What the exercise asks: Could you write out the records below exactly as they appear, leaving out any pictures?

******

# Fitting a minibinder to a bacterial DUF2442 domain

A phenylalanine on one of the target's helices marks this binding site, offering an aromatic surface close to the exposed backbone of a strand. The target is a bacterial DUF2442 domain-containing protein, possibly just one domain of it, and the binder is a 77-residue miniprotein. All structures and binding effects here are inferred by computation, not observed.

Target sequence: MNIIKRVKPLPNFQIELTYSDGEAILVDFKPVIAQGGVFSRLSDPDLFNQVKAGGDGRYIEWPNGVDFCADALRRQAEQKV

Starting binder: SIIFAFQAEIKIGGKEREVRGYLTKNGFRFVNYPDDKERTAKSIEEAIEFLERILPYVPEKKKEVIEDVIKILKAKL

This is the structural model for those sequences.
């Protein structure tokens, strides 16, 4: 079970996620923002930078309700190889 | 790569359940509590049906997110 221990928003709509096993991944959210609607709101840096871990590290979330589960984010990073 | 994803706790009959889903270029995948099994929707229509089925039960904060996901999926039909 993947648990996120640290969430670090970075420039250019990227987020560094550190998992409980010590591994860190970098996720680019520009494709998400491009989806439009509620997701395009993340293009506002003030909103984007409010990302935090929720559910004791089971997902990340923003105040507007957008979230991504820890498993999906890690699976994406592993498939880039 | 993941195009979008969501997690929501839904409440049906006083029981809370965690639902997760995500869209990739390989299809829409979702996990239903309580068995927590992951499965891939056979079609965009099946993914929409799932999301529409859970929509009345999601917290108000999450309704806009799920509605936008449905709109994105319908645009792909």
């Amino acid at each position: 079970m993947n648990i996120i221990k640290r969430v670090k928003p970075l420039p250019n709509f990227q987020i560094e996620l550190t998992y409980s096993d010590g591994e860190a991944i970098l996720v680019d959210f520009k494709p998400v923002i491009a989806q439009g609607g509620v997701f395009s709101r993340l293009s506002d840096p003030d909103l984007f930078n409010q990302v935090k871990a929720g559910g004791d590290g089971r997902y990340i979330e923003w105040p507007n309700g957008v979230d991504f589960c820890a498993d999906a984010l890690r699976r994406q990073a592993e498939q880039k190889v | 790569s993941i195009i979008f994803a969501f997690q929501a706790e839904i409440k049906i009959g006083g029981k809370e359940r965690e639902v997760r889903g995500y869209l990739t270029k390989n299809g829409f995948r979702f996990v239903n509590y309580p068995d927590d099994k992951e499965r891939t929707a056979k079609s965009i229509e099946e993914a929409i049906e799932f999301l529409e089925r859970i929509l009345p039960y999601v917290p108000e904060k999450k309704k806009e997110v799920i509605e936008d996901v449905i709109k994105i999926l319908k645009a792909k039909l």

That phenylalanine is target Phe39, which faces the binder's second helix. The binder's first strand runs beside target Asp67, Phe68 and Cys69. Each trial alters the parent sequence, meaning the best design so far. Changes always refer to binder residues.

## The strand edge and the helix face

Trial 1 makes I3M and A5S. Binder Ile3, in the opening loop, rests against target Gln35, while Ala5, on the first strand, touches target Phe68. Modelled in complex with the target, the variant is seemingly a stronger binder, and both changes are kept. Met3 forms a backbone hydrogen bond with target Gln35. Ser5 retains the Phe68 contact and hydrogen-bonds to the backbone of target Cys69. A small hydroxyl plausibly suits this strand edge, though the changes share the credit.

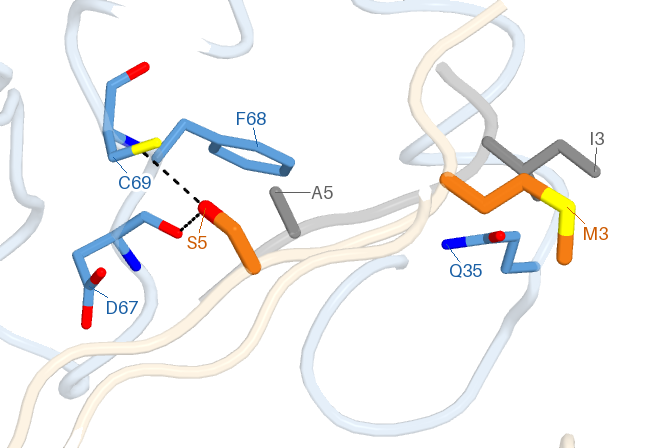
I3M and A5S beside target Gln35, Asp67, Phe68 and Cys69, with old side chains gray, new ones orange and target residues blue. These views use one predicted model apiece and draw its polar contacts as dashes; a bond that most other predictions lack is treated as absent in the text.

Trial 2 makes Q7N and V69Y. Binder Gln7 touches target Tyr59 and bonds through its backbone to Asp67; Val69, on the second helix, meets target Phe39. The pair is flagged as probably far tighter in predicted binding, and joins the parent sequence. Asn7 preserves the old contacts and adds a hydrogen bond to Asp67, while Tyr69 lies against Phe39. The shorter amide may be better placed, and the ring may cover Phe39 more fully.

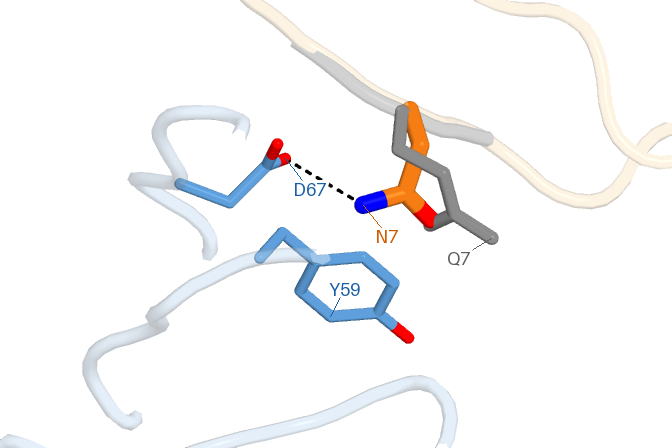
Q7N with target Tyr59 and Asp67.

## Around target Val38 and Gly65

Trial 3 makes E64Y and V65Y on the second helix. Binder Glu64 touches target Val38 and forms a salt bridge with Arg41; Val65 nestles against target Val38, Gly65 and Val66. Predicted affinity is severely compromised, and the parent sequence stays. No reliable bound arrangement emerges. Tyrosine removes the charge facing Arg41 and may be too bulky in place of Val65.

******

Response box:
# Fitting a minibinder to a bacterial DUF2442 domain

A phenylalanine on one of the target's helices marks this binding site, offering an aromatic surface close to the exposed backbone of a strand. The target is a bacterial DUF2442 domain-containing protein, possibly just one domain of it, and the binder is a 77-residue miniprotein. All structures and binding effects here are inferred by computation, not observed.

Target sequence: MNIIKRVKPLPNFQIELTYSDGEAILVDFKPVIAQGGVFSRLSDPDLFNQVKAGGDGRYIEWPNGVDFCADALRRQAEQKV

Starting binder: SIIFAFQAEIKIGGKEREVRGYLTKNGFRFVNYPDDKERTAKSIEEAIEFLERILPYVPEKKKEVIEDVIKILKAKL

This is the structural model for those sequences.
């Protein structure tokens, strides 16, 4: 079970996620923002930078309700190889 | 790569359940509590049906997110 221990928003709509096993991944959210609607709101840096871990590290979330589960984010990073 | 994803706790009959889903270029995948099994929707229509089925039960904060996901999926039909 993947648990996120640290969430670090970075420039250019990227987020560094550190998992409980010590591994860190970098996720680019520009494709998400491009989806439009509620997701395009993340293009506002003030909103984007409010990302935090929720559910004791089971997902990340923003105040507007957008979230991504820890498993999906890690699976994406592993498939880039 | 993941195009979008969501997690929501839904409440049906006083029981809370965690639902997760995500869209990739390989299809829409979702996990239903309580068995927590992951499965891939056979079609965009099946993914929409799932999301529409859970929509009345999601917290108000999450309704806009799920509605936008449905709109994105319908645009792909």
């Amino acid at each position: 079970m993947n648990i996120i221990k640290r969430v670090k928003p970075l420039p250019n709509f990227q987020i560094e996620l550190t998992y409980s096993d010590g591994e860190a991944i970098l996720v680019d959210f520009k494709p998400v923002i491009a989806q439009g609607g509620v997701f395009s709101r993340l293009s506002d840096p003030d909103l984007f930078n409010q990302v935090k871990a929720g559910g004791d590290g089971r997902y990340i979330e923003w105040p507007n309700g957008v979230d991504f589960c820890a498993d999906a984010l890690r699976r994406q990073a592993e498939q880039k190889v | 790569s993941i195009i979008f994803a969501f997690q929501a706790e839904i409440k049906i009959g006083g029981k809370e359940r965690e639902v997760r889903g995500y869209l990739t270029k390989n299809g829409f995948r979702f996990v239903n509590y309580p068995d927590d099994k992951e499965r891939t929707a056979k079609s965009i229509e099946e993914a929409i049906e799932f999301l529409e089925r859970i929509l009345p039960y999601v917290p108000e904060k999450k309704k806009e997110v799920i509605e936008d996901v449905i709109k994105i999926l319908k645009a792909k039909l």

That phenylalanine is target Phe39, which faces the binder's second helix. The binder's first strand runs beside target Asp67, Phe68 and Cys69. Each trial alters the parent sequence, meaning the best design so far. Changes always refer to binder residues.

## The strand edge and the helix face

Trial 1 makes I3M and A5S. Binder Ile3, in the opening loop, rests against target Gln35, while Ala5, on the first strand, touches target Phe68. Modelled in complex with the target, the variant is seemingly a stronger binder, and both changes are kept. Met3 forms a backbone hydrogen bond with target Gln35. Ser5 retains the Phe68 contact and hydrogen-bonds to the backbone of target Cys69. A small hydroxyl plausibly suits this strand edge, though the changes share the credit.

I3M and A5S beside target Gln35, Asp67, Phe68 and Cys69, with old side chains gray, new ones orange and target residues blue. These views use one predicted model apiece and draw its polar contacts as dashes; a bond that most other predictions lack is treated as absent in the text.

Trial 2 makes Q7N and V69Y. Binder Gln7 touches target Tyr59 and bonds through its backbone to Asp67; Val69, on the second helix, meets target Phe39. The pair is flagged as probably far tighter in predicted binding, and joins the parent sequence. Asn7 preserves the old contacts and adds a hydrogen bond to Asp67, while Tyr69 lies against Phe39. The shorter amide may be better placed, and the ring may cover Phe39 more fully.

Q7N with target Tyr59 and Asp67.

## Around target Val38 and Gly65

Trial 3 makes E64Y and V65Y on the second helix. Binder Glu64 touches target Val38 and forms a salt bridge with Arg41; Val65 nestles against target Val38, Gly65 and Val66. Predicted affinity is severely compromised, and the parent sequence stays. No reliable bound arrangement emerges. Tyrosine removes the charge facing Arg41 and may be too bulky in place of Val65.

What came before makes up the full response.